Growing up: your place isn't inside someone else


Right.
Hello.

I was so excited to tell you guys about the Internal Family Systems Model (IFS), also known as the psychology thingo I bring up in conversation a least 12 times a day.

It has the least sexy name ever so you're maybe not that intrigued about it so that's why I have to say it has the potential to CHANGE THE WAY YOU SEE YOURSELF AND OTHER PEOPLE (incl Putin). FOREVER.

However. It's 10pm, and I want to stick to my midnight deadline hence I will save that for next week and instead share two poems with you today.

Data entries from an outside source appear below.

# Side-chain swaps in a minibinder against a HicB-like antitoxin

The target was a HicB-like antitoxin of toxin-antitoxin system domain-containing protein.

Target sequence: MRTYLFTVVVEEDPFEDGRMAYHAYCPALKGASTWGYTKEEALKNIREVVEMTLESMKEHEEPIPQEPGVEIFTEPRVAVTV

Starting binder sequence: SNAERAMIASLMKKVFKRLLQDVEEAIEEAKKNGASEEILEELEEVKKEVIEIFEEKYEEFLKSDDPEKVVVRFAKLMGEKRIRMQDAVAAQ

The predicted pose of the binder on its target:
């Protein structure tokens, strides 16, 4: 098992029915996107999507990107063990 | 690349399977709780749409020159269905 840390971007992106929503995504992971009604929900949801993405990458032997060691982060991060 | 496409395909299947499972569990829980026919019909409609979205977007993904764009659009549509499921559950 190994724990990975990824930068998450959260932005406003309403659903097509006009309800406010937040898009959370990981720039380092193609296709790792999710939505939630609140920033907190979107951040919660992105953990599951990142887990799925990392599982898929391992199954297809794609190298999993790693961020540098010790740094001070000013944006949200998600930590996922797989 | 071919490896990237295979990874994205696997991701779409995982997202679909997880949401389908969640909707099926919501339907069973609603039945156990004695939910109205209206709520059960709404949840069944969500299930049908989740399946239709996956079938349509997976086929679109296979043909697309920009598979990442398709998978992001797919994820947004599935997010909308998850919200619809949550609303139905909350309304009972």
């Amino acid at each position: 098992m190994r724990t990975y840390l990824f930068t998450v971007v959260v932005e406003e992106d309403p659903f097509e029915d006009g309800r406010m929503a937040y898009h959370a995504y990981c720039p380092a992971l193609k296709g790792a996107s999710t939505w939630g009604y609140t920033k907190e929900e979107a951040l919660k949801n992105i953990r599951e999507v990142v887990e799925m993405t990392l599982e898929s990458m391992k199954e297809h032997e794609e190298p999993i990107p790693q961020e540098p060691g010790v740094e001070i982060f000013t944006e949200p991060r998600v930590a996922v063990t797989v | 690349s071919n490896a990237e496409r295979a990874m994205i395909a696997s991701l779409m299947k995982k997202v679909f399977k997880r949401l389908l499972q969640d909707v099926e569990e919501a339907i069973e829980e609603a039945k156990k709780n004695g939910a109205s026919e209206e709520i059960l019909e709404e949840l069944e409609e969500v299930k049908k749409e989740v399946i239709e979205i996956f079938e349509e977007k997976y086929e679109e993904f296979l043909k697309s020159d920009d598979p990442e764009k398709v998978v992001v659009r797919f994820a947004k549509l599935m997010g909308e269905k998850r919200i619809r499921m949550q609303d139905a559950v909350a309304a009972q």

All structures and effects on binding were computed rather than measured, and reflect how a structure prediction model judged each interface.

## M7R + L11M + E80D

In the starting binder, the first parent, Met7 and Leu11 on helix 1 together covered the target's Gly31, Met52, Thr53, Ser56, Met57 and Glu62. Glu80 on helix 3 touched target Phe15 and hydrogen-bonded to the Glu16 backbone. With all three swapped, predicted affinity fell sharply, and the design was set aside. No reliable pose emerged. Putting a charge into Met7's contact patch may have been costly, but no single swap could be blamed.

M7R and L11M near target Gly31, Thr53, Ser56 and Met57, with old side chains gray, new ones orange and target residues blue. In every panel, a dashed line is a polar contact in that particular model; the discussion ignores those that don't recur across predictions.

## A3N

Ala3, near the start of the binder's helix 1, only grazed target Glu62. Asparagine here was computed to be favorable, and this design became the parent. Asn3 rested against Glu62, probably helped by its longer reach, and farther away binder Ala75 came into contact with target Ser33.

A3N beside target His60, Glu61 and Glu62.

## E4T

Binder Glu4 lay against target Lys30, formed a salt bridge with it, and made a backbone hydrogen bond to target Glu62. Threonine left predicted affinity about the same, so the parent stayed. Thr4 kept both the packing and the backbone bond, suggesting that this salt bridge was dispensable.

The second one you may have heard before. I most recently heard it recited, line by line, with passion and intensity by Chris Eubank (British former professional boxer) at a Cambridge Union event. This was after he asked us to each remove our masks and proceeded to stare deeply into our souls one by one. It was fkn intense. Interesting cat. Should def get him on the podcast...

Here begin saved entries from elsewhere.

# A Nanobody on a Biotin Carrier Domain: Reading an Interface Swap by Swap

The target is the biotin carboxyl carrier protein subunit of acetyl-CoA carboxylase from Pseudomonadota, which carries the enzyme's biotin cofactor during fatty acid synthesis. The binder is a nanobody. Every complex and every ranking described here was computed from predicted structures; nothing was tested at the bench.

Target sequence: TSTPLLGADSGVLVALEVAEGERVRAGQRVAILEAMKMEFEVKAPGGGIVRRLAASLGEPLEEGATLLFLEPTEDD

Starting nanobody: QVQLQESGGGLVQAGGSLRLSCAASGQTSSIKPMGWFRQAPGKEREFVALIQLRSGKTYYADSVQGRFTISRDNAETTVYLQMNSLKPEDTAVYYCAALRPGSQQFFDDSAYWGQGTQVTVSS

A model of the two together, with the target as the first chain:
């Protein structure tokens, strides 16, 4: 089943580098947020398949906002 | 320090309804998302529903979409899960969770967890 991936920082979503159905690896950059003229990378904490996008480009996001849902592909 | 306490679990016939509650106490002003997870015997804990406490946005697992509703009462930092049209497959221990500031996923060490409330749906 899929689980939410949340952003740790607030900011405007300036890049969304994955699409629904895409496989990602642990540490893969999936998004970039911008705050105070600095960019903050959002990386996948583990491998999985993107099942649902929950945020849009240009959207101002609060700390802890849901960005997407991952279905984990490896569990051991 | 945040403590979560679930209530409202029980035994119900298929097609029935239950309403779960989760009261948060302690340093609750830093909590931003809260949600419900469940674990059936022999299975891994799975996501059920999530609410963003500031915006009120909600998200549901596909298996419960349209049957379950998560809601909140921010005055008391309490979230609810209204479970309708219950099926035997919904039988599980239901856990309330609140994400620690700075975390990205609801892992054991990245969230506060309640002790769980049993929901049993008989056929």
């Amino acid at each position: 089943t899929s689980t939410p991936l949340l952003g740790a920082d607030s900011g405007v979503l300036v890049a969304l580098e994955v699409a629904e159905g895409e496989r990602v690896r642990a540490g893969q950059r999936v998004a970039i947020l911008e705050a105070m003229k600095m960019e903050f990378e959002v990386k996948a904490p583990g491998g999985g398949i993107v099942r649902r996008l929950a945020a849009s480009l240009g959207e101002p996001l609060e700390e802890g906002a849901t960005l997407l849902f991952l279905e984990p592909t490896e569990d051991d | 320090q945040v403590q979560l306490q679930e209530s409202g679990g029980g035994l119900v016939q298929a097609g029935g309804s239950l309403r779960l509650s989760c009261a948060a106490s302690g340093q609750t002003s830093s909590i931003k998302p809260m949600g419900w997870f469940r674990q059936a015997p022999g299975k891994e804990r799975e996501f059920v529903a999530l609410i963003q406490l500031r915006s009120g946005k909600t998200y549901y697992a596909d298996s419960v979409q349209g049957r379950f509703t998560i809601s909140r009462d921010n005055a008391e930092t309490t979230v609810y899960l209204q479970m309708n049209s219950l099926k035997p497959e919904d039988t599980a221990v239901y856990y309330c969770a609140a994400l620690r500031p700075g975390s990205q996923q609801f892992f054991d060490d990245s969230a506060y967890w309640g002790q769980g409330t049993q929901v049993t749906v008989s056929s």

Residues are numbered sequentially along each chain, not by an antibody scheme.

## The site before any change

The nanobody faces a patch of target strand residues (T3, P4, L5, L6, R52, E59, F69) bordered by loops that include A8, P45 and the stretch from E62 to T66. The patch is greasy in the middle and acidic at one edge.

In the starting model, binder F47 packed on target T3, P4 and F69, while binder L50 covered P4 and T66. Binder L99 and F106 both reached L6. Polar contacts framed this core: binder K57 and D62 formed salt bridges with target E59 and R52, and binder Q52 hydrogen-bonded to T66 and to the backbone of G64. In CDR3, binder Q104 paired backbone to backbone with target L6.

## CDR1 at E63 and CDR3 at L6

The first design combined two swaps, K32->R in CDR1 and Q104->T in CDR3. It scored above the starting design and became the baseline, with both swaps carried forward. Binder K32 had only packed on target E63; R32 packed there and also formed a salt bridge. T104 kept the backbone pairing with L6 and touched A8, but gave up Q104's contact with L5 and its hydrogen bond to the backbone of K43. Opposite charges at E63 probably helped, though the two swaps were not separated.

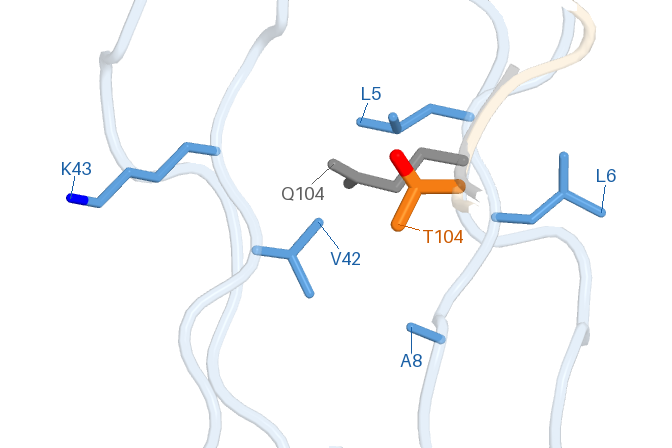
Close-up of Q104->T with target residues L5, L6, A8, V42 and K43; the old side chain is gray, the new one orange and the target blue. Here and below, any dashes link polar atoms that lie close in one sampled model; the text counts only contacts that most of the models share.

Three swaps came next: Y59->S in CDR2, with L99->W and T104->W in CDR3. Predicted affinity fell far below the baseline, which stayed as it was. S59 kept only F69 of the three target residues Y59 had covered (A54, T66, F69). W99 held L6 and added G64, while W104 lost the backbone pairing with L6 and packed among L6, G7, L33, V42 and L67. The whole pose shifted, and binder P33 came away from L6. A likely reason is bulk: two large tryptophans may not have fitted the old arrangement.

The first poem - I heard on TikTok earlier today. Damn I thought I'd discovered some unknown poet but looking at her bio now apparently she's a big deal in the poetry world (I know nothing about poetry if that's not already obvious):

Sarah Kay, born 1988 in New York City, has been writing and performing Spoken Word poems since she was just 13. She came to fame in 2006 when she was a guest on HBO‘s “Russell Simmons presents Def Poetry Jam” and was also the youngest poet in the National Poetry Slam. Since then Kay has been presenting her work on stages and in classrooms all over the world. Her 2011 TED Talk has been watched online more than 7 million times. Sarah Kay has a master’s degree in The Art of Teaching from Brown University and an honorary doctorate in Humane Letters from Grinnell College. Her first book, B, reached No. 1 in Amazon’s “Poetry Book” category.

Okay here's the poem (it's called the Type, you can listen to it here as I think that's the idea with the Spoken Word vibe?)

Everyone needs a place. It shouldn’t be inside of someone else. —Richard Siken

If you grow up the type of woman men want to look at,
you can let them look at you.

Do not mistake eyes for hands.
Or windows. Or mirrors.

Let them see what a woman looks like.
They may not have ever seen one before.

If you grow up the type of woman men want to touch,
you can let them touch you.

Sometimes it is not you they are reaching for.
Sometimes it is a bottle. A door. A sandwich.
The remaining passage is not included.